Opinion | The Future of Egypt’s Culture: An Age of Anxiety

RamyGalal
6 Min Read
Dr Ramy Galal

In a few days, at the Cairo International Book Fair, my second book, “The Future of Egypt’s Culture: An Age of Anxiety”, will be released. This book was not written as a purely academic study, nor as a political manifesto, nor as the outcry of an angry intellectual. Rather, it is an attempt to understand what is happening to us culturally, at a moment defined by anxiety over identity, meaning, and social cohesion in a world that is fast, noisy, and open to everything except certainty.

In The Future of Egypt’s Culture, I do not treat culture as a luxury or a marginal sector, but as an invisible infrastructure underpinning both state and society. Culture here is not limited to theatres or festivals; it is the language through which we understand ourselves, the medium through which we communicate with others, and the system that produces public taste and reshapes awareness. When this system falters, societies do not collapse overnight; they begin to erode quietly.

Before proposing solutions, the book deliberately pauses before seven foundational questions largely absent from cultural debates in Egypt. Culture is not treated as an administrative file or a budgetary item, but as a shared public meaning. These questions are not theoretical exercises; they form the gateway to the entire book, because when meaning is not consciously shaped, it forms elsewhere and turns from a source of cohesion into a silent arena of conflict.

The Future of Egypt’s Culture: An Age of Anxiety

The book diagnoses what I describe as “soft cultural erosion”, a process that makes little noise, yet weakens symbolic power, distorts awareness, and leaves the public sphere without governance of meaning. I examine how culture moved from paper to screens, and from screens to algorithms, and how digital platforms have become unelected cultural actors that reorder attention, taste, and knowledge according to the logic of profit rather than the public interest. In this context, I introduce the concept of cognitive national security as a practical necessity.

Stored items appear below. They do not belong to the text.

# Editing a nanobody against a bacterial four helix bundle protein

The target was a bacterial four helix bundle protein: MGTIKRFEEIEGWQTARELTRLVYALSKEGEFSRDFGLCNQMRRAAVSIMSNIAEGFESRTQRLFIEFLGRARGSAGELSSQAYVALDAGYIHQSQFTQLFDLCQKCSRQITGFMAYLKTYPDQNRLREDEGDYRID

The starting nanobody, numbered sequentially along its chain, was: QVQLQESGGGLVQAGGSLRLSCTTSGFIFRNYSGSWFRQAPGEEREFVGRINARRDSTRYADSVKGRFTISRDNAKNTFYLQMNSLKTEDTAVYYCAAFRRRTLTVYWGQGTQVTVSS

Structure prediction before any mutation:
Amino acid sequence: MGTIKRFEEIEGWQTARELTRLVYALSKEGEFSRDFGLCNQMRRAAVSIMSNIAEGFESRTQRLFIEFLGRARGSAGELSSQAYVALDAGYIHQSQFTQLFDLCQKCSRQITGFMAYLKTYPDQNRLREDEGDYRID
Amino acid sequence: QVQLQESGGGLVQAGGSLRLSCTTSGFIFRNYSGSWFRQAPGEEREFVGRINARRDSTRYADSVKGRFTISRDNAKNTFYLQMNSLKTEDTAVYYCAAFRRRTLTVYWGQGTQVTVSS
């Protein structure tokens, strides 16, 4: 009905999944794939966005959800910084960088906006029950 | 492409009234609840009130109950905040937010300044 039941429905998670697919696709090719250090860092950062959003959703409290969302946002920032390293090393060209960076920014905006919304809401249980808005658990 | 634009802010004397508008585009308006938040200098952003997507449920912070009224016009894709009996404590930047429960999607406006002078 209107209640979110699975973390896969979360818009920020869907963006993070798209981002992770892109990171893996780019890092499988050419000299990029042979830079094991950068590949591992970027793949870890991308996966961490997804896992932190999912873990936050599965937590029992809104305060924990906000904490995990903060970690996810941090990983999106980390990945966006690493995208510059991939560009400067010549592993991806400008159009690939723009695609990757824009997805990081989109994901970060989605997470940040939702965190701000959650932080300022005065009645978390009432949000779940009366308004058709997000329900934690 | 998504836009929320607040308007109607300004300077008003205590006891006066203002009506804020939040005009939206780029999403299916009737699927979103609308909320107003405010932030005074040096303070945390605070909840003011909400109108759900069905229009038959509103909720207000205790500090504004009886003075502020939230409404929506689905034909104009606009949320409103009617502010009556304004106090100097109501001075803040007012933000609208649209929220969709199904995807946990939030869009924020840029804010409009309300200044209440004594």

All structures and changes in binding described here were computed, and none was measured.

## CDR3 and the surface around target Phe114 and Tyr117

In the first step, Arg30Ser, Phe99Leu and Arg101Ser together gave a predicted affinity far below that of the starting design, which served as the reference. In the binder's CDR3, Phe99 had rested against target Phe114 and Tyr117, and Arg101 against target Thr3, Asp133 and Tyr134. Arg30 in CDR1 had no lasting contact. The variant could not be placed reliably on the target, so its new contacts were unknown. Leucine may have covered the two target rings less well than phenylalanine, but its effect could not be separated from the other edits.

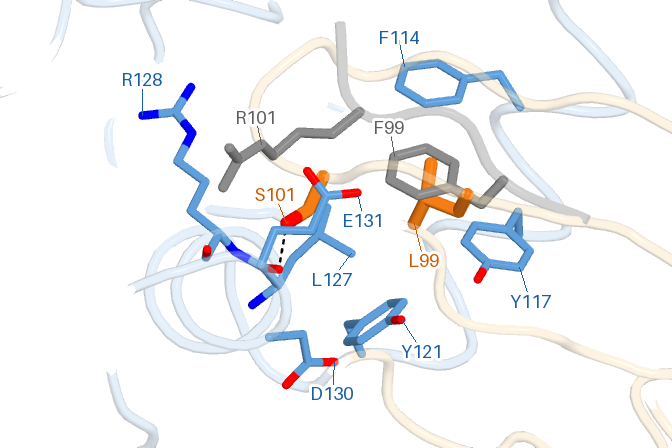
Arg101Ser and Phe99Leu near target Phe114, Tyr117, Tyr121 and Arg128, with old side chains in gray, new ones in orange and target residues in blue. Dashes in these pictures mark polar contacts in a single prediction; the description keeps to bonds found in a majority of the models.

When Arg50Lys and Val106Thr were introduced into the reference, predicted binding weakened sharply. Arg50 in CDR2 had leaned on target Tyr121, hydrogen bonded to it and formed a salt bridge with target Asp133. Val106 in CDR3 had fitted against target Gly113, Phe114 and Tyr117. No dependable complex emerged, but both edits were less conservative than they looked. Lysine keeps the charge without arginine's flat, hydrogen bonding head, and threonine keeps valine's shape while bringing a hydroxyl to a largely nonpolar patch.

The book also addresses cultural justice, centralisation, the marginalisation of peripheries, and the transformation of cultural events into superficial substitutes for real systems of production. I argue clearly that the crisis is not a lack of talent or imagination, but a fragility of design, specifically in how culture is funded, governed, and integrated into education, media, and the economy.

The title of this book intentionally echoes an earlier moment in Egypt’s intellectual history, when leading thinkers debated how culture and education could enable the country to enter modernity in the early twentieth century. I write today, however, from a radically different global context. Europe is no longer the centre of the world, and we now live amid multiple overlapping “states”: social media, digital platforms, the creative economy, fragmented identities, and the empowered individual.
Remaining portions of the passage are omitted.